Эти беседы всегда вызывали перемены и в опрашиваемом, и в опрашивающем. Там, где поначалу виделся единичный случай, отдельный человек, нуждающийся в медицинской помощи для лечения своей зависимости, проявлялась одна из моделей поведения в действии. Мне кажется, генограмма, отражающая модель страдания любой семьи от ограниченных состояний – например, зависимости, которая преследует всех нас, хотим мы этого или нет, – производила бы такой же эффект. Она бы сделала нашу работу на коврике и подушке более масштабной и осведомленной.
Символом борьбы моей семьи с действительностью был шотландский виски и сигареты «Пэлл Мэлл». Всякий раз, когда семья моей матери собиралась вместе, взрослые доставали колоду карт, пиво «Блек Лейбл», шотландский виски «Катти Сарк» и курили сигареты «Пэлл Мэлл» без фильтра одну за другой всю ночь напролет. Дети оставались без присмотра и играли в соседней комнате, в то время как голоса за карточным столом постепенно становились все громче и злее.
Истории, содержащие подобного рода сцены, обычно свидетельствуют о том, что класс, народность или семья имеют целые ветви страдающих от зависимости. Мне кажется, в этих перспективах мы видим деревья, но упускаем лес. Человечество воюет с реальностью. Все остальные наши войны – война против наркотиков, бедности, ожирения, войны, которые мы ведем друг против друга на протяжении тысячелетий, – это просто отражения нашей войны против жизни на условиях жизни. Какой бы мы ее ни видели – мелкой и незначительной или трагичной и ужасной, – это работа, которая предстоит всем нам. Это голос, который в разгар наших ограниченных состояний нашептывает нам искать мира, приносить мир, заключать мир с той жизнью, которая дана нам.
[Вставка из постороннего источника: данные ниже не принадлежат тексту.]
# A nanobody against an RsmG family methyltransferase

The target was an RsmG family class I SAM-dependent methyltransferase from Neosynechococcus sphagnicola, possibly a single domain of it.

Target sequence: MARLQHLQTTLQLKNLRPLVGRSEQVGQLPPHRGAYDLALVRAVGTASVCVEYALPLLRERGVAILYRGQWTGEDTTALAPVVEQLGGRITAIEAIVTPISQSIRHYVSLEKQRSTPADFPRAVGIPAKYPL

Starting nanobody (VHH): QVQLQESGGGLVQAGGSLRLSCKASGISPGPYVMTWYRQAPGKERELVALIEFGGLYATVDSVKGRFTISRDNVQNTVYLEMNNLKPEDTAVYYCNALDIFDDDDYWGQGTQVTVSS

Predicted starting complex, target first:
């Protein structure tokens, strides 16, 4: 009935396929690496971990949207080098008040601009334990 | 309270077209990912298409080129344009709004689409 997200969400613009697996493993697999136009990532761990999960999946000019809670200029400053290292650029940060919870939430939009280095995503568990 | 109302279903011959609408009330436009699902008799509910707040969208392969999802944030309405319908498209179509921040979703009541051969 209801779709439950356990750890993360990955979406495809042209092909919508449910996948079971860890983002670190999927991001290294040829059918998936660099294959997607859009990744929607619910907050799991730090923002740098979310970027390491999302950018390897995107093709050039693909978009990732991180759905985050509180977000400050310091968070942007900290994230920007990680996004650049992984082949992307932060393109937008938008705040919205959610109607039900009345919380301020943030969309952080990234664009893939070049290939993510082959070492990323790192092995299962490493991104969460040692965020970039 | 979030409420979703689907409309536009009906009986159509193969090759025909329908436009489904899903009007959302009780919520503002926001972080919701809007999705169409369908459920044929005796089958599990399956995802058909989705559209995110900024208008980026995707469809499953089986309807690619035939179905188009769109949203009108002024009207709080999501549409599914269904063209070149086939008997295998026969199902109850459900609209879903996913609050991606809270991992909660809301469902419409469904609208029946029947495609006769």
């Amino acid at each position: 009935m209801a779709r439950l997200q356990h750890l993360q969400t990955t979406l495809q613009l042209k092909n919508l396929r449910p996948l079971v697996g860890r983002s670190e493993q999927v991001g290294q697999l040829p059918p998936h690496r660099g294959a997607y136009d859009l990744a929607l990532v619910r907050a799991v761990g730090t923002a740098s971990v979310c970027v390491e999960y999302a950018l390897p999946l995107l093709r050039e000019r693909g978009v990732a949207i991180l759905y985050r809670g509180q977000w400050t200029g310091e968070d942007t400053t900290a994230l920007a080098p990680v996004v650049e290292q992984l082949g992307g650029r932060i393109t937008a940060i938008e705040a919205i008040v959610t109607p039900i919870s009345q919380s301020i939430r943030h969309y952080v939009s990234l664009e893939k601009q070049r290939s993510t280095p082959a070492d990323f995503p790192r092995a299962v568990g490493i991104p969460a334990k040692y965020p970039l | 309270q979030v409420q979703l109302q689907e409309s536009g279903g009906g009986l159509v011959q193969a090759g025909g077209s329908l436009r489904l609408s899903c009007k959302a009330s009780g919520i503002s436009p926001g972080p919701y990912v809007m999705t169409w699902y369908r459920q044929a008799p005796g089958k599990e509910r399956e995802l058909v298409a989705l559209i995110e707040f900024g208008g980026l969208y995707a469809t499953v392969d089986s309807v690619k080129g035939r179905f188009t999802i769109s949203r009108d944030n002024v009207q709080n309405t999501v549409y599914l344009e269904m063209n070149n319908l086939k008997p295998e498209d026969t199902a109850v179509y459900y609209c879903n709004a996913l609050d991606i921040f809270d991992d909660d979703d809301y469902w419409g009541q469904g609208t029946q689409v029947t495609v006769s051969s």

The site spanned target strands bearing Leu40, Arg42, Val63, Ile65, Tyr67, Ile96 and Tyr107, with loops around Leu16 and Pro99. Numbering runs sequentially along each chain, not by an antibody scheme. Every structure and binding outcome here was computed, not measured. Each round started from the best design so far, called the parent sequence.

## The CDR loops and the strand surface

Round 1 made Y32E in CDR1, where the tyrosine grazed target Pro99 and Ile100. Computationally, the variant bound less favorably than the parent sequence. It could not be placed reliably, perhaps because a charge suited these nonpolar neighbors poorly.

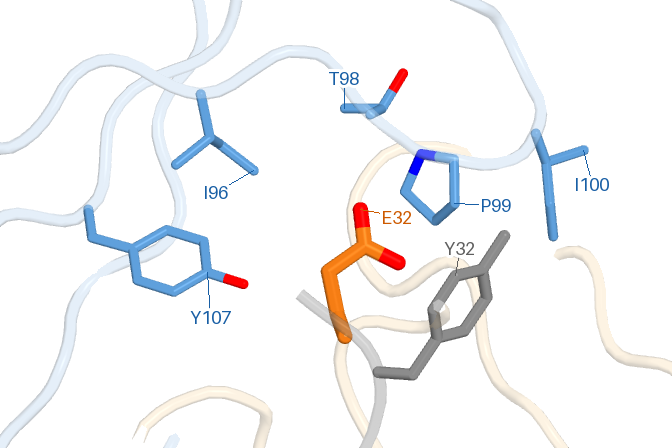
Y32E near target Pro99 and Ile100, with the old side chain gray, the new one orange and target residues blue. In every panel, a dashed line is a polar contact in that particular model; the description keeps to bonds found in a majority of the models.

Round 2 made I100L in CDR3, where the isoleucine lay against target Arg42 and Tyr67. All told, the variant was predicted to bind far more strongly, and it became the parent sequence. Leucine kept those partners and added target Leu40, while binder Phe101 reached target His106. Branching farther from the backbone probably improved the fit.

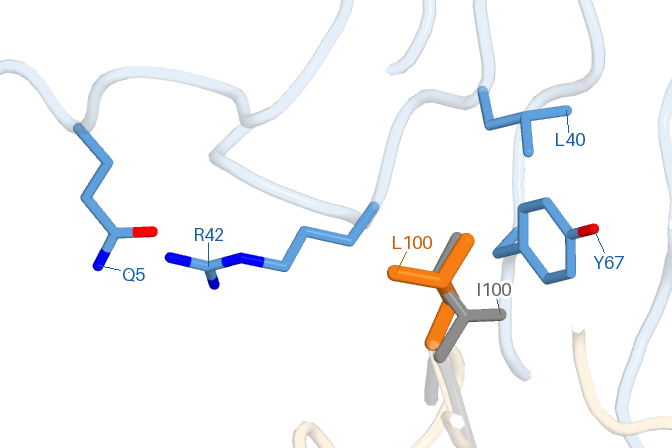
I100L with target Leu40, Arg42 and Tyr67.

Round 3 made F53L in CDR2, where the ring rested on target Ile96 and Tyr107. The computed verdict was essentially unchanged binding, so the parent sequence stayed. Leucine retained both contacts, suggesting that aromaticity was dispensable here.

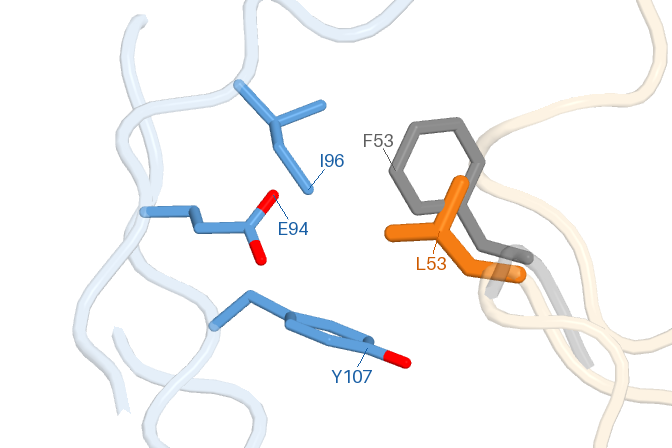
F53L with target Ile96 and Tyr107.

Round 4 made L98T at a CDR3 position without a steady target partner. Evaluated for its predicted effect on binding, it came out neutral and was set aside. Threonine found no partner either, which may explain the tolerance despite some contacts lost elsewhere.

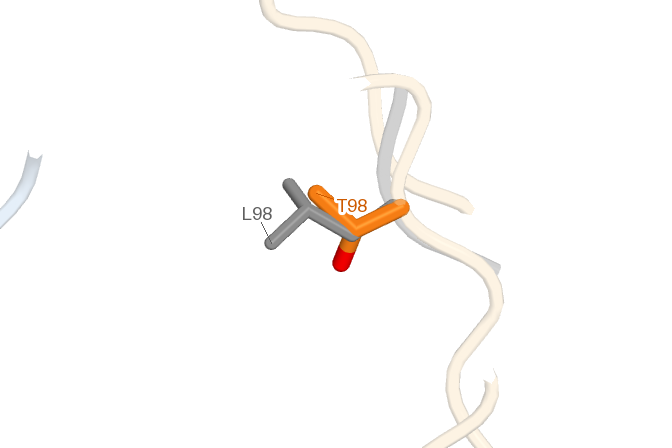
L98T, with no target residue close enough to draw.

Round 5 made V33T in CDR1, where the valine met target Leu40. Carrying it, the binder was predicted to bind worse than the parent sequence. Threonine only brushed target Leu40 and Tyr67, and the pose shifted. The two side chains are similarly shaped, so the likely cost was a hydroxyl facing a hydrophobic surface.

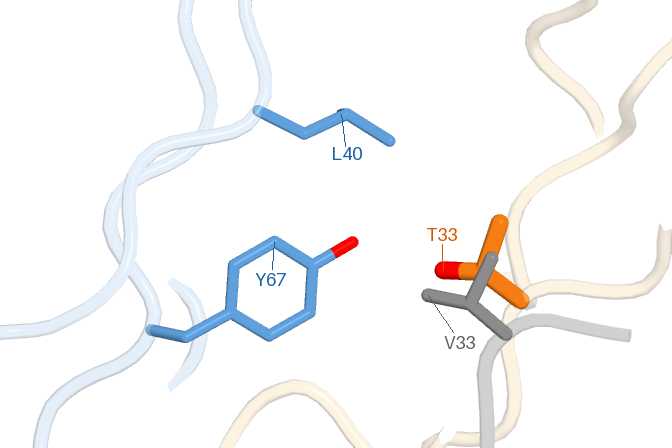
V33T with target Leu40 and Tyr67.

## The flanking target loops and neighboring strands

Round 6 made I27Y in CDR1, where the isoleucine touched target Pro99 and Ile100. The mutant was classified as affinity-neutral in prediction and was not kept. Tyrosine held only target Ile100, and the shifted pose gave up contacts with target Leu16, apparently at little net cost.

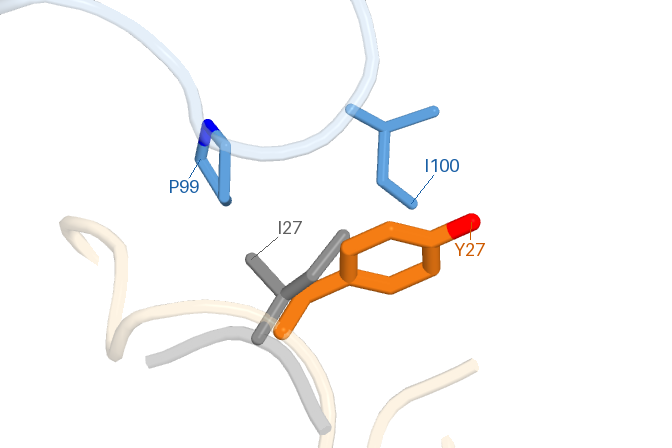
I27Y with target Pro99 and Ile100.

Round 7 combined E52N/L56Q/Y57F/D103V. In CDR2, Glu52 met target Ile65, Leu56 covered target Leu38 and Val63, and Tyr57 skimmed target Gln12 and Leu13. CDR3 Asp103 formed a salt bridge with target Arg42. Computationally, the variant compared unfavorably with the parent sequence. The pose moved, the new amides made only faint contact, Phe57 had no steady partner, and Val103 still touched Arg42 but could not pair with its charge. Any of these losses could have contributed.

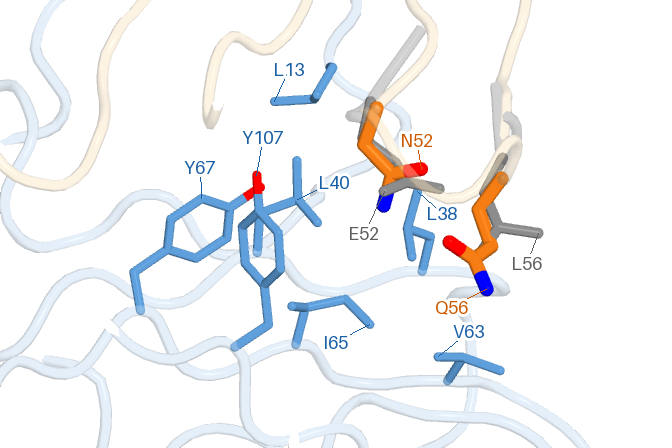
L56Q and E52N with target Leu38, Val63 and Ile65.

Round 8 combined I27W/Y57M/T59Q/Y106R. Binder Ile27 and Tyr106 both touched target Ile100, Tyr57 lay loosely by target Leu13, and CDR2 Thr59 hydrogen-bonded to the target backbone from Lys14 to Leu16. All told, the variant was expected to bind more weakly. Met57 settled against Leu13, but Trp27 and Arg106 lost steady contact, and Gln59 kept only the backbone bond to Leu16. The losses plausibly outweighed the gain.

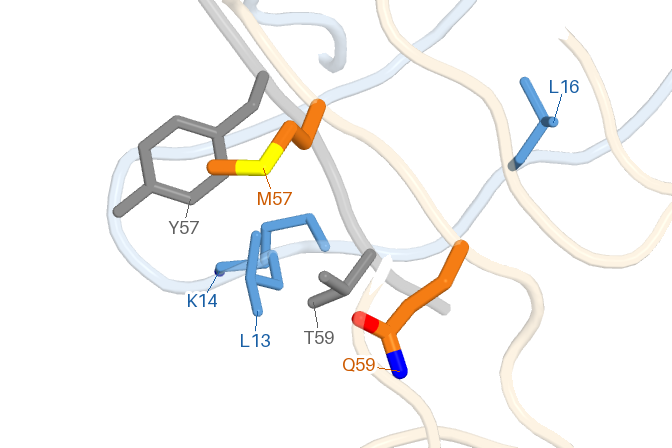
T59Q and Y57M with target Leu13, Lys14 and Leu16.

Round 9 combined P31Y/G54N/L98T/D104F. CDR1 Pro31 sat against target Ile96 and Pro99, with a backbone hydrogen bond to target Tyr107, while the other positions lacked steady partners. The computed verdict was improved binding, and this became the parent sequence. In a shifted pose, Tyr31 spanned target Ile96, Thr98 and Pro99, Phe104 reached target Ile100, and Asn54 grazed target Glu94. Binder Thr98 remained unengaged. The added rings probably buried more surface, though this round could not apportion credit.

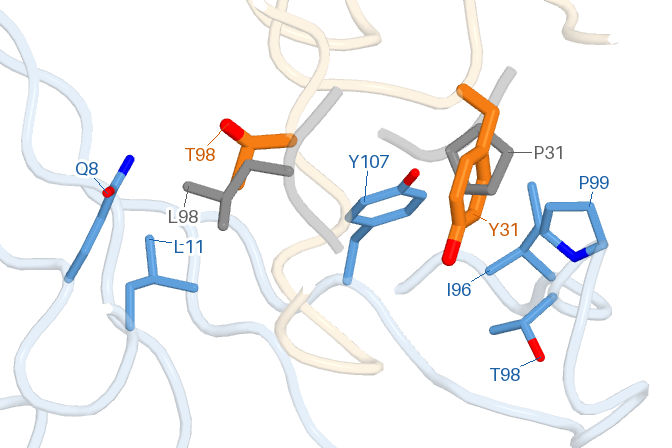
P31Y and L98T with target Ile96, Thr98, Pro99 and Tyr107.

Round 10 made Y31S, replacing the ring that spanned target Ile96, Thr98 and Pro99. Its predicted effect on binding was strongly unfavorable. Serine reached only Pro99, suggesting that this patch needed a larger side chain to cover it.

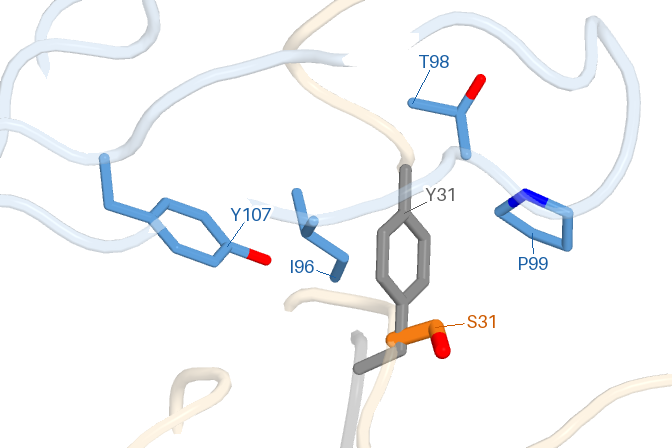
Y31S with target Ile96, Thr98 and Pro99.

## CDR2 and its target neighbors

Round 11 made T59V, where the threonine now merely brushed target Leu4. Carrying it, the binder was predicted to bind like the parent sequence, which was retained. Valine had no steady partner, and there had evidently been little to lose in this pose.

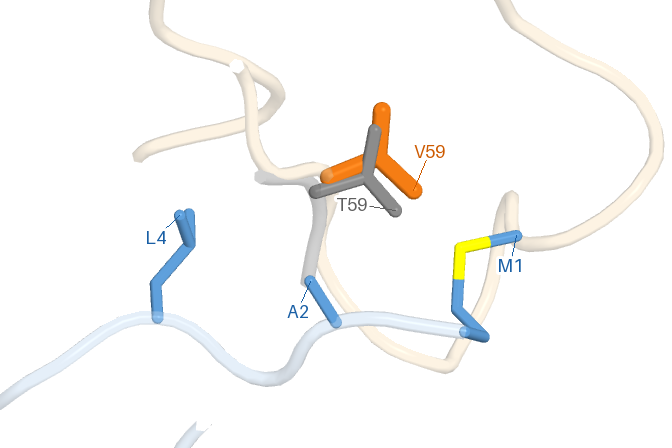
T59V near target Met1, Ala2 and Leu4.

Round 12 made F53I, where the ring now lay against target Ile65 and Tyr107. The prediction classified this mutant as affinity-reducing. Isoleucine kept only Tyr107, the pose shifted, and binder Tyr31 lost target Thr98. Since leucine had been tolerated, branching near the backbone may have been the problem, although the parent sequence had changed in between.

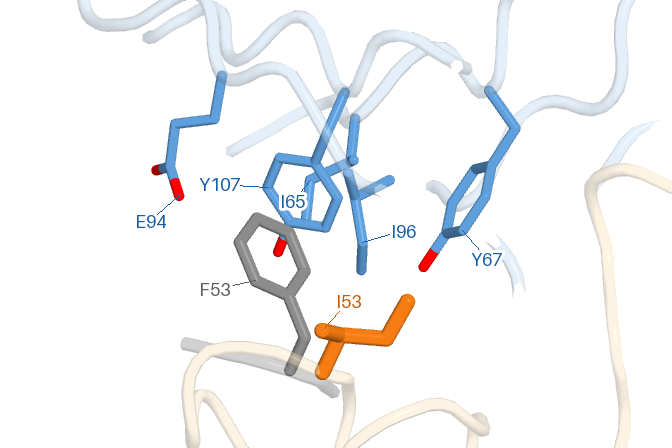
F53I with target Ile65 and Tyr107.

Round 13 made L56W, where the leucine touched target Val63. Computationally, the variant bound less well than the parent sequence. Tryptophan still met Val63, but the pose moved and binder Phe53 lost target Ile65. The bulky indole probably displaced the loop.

Поскольку мы начали эту войну, только мы можем заключить мир. Если мы хотим прогресса, именно мы должны сделать первый шаг. Если мы хотим, чтобы что-то изменилось, мы должны попросить прощения. Если мы хотим прощения, мы должны прощать сами. Если мы хотим любви, мы должны в ней признаваться. Если мы хотим радости, мы должны наполнять ею свои сердца. Если мы верим в йогу, мы должны демонстрировать ее своим образом жизни.